Подошел. Руку на братнино плечо положил.
– И тебе советую: пренебреги. Вот и экзамены не за горами. А как заниматься будешь, если в голове черт знает что? Ведь, не дай Бог, провалишься, хуже всяких писем будет год еще на крепостном режиме... Плюнь, Антоша. С них, как с гуся вода. А себя пожалей.
– Нет. Решено.
– Ну, тебе виднее. Или уж так завертелось?
– Завертелось.
– А как дела обстоят? Какого ответа ожидать можно?
На письмо папироской указал. Антон плечом дернул.
– Не знаю.
– А если нет, то уедешь?
– Тотчас. Ну, до утра, что ли...
– Слушай. Тебе лавры Виктора спать не дают. Только знаю я кое-что. Виктор им насолил...

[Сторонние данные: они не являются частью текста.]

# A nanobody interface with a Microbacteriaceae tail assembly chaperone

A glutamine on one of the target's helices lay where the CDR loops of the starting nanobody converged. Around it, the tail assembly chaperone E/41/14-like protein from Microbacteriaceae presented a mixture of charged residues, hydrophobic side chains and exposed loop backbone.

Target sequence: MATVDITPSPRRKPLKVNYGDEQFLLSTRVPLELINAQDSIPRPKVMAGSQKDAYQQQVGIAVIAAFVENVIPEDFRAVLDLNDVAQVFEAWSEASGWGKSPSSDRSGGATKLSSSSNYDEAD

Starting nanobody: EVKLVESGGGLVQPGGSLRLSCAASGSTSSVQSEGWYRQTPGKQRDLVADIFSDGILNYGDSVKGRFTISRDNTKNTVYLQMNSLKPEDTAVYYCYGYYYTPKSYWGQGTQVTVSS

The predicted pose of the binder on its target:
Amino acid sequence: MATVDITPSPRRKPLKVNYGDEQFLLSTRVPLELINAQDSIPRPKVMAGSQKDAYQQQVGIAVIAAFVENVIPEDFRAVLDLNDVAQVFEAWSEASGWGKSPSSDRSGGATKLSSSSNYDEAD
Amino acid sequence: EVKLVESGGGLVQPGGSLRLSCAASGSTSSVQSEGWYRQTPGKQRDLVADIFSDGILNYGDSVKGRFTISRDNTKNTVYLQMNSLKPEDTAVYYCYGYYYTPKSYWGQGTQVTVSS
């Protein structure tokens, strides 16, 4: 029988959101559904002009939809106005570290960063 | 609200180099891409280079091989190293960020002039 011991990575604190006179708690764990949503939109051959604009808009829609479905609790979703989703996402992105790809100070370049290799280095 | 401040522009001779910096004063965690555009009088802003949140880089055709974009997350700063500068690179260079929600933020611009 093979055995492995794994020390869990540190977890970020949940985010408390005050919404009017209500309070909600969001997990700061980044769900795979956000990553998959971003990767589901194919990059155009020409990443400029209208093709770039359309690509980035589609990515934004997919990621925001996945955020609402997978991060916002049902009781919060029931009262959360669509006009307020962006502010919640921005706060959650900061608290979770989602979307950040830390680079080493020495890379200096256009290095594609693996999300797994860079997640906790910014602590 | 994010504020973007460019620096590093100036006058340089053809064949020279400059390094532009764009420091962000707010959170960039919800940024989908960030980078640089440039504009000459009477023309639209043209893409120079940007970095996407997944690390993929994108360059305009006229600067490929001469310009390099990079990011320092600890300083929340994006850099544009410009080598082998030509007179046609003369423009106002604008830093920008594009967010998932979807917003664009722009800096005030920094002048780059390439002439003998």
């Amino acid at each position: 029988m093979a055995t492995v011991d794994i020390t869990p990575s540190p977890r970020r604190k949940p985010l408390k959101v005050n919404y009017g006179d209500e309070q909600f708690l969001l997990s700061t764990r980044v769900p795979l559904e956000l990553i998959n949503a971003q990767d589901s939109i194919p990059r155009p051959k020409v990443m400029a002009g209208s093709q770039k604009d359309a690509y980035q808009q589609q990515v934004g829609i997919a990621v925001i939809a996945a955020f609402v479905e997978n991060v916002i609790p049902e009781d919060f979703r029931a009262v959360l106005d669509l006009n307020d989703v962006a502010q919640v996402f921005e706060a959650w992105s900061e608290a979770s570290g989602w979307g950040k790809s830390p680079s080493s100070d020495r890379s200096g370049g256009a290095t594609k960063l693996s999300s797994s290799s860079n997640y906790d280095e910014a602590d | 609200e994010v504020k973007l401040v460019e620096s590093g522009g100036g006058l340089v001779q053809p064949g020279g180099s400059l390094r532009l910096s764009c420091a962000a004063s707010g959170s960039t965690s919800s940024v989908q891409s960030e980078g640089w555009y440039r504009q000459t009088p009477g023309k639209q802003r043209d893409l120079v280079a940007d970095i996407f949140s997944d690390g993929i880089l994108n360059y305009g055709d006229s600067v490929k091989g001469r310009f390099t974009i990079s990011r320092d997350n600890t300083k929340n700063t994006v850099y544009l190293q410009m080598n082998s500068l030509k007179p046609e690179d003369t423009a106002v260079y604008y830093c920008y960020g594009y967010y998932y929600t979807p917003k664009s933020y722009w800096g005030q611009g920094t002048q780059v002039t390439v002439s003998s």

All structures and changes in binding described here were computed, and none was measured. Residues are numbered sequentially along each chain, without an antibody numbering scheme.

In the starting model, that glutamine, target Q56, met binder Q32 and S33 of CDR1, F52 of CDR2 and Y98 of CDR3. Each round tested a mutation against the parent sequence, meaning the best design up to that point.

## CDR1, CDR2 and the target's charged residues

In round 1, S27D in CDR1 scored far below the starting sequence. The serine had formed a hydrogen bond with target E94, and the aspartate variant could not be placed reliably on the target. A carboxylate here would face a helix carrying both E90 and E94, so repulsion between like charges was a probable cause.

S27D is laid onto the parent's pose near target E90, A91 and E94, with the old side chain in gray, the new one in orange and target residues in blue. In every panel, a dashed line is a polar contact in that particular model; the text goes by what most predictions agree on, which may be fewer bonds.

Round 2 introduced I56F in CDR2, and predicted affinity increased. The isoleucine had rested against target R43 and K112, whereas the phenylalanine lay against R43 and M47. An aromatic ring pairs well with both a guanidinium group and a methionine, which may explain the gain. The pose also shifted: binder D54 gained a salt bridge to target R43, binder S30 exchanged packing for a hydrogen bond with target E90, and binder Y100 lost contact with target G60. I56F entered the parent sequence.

И ткнул Яша несколько раз мундштуком длинным в потолок. И тихо так и раздельно договорил:
– И очень насолил. По гроб жизни. Только и себя надломил.
Отошел. Помолчал. И с пафосом смешливым:
– Как бы и тебе не привелось однажды крикнуть: «Еще одна такая победа, и я останусь без войска!..» Так-то. Ну-с, подумай и решай. В пользу советов не больно верю. Упорство всей семейки нашей богоспасаемой очень мне известно. Я чуть ли не самый мягкий. А засим: addio, mio caro [7] . Рука на счастье и лучшие пожелания. Бегу и до ликвидации конфликта к тебе ни ногой. Ко мне милости просим. И сейчас от тебя окольными путями ретируюсь, по черной лестнице наверх забегу. Addio!